───── Records supplied ─────
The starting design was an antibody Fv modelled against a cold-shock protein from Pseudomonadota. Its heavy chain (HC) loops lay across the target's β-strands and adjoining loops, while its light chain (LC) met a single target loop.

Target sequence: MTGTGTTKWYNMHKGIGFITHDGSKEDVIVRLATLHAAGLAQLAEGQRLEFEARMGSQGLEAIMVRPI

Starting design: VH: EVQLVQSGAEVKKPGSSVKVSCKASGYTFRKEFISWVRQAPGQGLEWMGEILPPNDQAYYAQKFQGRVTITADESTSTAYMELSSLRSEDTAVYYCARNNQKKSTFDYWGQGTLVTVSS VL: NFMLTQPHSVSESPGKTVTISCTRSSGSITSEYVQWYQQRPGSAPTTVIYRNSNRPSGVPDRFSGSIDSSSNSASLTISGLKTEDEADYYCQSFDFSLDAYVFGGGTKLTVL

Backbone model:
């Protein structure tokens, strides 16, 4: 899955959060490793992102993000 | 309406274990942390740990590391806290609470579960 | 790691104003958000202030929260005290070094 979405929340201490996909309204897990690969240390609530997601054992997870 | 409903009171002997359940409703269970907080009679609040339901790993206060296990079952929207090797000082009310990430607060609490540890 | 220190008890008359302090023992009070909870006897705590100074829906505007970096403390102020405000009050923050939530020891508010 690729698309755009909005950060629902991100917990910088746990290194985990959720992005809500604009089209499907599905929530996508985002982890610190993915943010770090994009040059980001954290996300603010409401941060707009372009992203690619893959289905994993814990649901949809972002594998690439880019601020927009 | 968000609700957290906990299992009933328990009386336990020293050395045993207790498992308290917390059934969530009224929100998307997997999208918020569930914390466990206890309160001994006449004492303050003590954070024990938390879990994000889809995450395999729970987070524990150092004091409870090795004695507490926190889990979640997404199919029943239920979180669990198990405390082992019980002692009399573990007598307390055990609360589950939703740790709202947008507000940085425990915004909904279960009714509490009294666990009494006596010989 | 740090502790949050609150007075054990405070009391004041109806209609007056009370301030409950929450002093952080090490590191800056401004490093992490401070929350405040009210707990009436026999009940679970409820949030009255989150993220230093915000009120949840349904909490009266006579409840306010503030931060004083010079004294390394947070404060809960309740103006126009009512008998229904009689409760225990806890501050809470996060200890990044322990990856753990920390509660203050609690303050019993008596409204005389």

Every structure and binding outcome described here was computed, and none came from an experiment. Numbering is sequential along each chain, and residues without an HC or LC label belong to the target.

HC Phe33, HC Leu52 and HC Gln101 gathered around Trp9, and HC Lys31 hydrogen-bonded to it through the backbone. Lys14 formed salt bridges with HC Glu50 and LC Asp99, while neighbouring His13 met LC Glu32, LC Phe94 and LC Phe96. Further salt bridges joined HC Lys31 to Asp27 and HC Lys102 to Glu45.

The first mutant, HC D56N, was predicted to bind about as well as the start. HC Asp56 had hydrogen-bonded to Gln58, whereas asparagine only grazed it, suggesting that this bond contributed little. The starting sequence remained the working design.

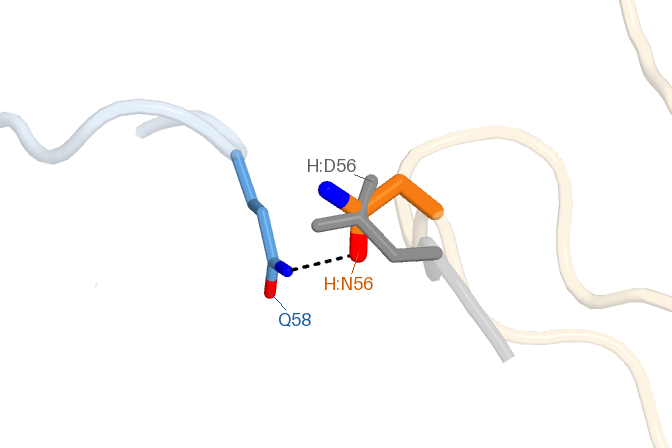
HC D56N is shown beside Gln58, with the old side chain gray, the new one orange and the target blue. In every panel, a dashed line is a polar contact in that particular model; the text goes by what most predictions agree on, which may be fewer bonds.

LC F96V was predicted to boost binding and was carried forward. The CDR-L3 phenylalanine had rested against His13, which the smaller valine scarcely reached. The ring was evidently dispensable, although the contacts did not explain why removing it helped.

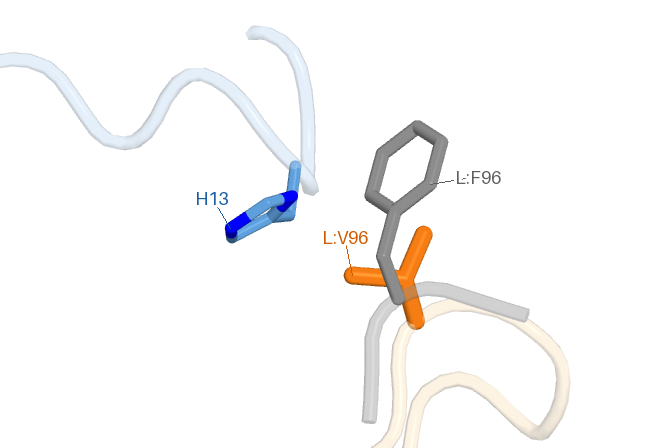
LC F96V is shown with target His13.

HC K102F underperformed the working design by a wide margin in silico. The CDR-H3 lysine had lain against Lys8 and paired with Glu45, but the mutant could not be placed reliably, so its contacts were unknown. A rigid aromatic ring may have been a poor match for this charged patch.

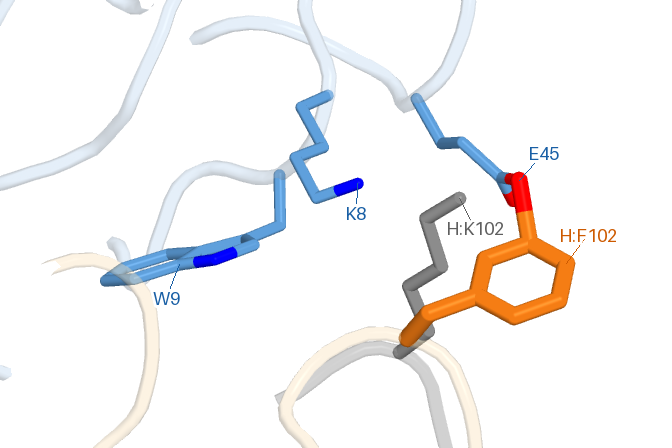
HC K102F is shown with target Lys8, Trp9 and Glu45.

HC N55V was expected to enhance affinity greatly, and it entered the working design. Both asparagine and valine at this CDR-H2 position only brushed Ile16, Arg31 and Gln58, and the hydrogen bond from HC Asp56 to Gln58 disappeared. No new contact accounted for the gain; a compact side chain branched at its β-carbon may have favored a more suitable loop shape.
─────
───── Records supplied ─────
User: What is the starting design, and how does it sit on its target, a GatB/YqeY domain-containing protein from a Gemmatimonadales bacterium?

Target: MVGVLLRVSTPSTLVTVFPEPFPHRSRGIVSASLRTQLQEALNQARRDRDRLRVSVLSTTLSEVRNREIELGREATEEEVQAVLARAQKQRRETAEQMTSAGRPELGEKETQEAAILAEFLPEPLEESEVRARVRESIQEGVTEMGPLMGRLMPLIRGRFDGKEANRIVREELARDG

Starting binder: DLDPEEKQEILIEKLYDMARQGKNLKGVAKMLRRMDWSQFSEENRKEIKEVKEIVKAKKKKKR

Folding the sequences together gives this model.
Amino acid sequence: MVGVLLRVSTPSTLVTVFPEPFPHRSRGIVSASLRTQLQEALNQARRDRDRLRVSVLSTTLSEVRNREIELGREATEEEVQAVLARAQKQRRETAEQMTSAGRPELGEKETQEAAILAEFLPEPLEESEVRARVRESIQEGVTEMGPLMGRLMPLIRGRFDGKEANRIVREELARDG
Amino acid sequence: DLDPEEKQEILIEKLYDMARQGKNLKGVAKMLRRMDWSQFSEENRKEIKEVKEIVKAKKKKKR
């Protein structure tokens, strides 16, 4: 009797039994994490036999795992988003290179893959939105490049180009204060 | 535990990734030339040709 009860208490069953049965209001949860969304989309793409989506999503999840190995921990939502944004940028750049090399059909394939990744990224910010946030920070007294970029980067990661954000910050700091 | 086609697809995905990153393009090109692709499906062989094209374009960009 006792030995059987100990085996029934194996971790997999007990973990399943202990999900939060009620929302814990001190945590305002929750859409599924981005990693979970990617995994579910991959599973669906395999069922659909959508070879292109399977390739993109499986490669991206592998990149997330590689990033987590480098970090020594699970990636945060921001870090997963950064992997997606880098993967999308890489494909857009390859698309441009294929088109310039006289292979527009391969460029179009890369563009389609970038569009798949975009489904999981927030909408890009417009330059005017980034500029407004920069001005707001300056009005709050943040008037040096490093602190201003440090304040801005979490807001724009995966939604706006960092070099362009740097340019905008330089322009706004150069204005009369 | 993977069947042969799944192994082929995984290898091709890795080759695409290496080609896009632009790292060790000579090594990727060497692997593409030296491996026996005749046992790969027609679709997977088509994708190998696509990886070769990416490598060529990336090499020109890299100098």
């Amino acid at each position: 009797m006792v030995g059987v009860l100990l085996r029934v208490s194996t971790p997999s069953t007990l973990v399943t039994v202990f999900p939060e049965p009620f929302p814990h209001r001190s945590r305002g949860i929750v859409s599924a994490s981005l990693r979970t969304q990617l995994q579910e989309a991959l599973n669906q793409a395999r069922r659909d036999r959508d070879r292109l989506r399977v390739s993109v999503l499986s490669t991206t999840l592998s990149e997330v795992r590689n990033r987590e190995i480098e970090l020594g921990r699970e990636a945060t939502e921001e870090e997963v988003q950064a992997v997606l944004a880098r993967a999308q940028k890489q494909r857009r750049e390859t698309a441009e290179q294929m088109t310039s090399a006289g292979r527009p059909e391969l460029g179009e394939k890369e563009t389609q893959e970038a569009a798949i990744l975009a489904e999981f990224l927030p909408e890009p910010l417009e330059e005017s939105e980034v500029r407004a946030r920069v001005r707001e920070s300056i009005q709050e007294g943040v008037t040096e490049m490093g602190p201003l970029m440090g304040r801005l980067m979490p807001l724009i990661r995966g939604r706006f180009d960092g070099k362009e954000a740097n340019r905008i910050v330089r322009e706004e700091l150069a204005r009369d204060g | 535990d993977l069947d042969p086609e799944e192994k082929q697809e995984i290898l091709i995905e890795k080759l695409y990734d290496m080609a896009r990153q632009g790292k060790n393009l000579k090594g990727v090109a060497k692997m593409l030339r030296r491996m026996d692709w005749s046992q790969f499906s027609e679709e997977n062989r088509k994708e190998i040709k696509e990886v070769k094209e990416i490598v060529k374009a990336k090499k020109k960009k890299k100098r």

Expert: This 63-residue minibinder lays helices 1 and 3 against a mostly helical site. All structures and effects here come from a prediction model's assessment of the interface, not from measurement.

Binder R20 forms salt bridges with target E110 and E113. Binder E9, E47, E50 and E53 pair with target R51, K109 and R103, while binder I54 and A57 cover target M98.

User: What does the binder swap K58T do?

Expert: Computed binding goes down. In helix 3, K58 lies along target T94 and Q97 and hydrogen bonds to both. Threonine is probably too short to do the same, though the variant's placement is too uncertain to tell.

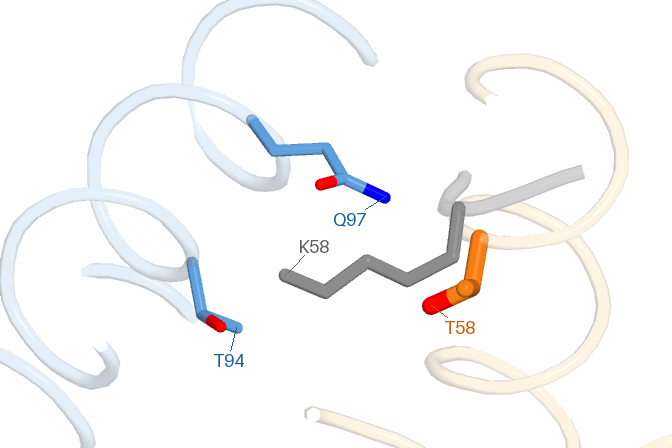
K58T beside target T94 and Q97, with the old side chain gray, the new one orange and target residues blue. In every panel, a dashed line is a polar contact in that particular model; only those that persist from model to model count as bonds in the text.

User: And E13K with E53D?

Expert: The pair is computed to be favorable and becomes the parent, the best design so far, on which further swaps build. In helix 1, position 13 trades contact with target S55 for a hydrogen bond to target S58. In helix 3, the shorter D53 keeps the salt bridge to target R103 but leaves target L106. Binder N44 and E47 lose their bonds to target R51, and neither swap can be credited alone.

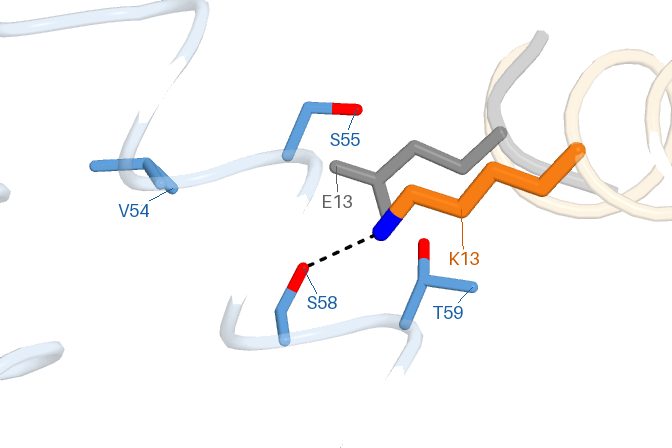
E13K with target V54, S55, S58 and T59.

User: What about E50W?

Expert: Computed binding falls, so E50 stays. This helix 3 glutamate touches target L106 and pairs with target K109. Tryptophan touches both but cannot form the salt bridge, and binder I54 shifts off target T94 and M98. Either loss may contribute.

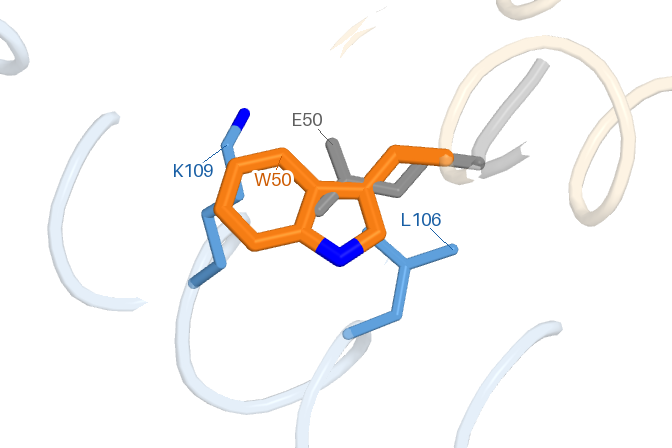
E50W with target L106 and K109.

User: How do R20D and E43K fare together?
─────
> _What you should do_:
Please output, exactly as written, the lines above from the one holding "Expert: Computed binding falls, so" through the one holding "E50W with target L106 and K109.", both included, with the pictures omitted.

> _Finished exercise_:
Expert: Computed binding falls, so E50 stays. This helix 3 glutamate touches target L106 and pairs with target K109. Tryptophan touches both but cannot form the salt bridge, and binder I54 shifts off target T94 and M98. Either loss may contribute.

E50W with target L106 and K109.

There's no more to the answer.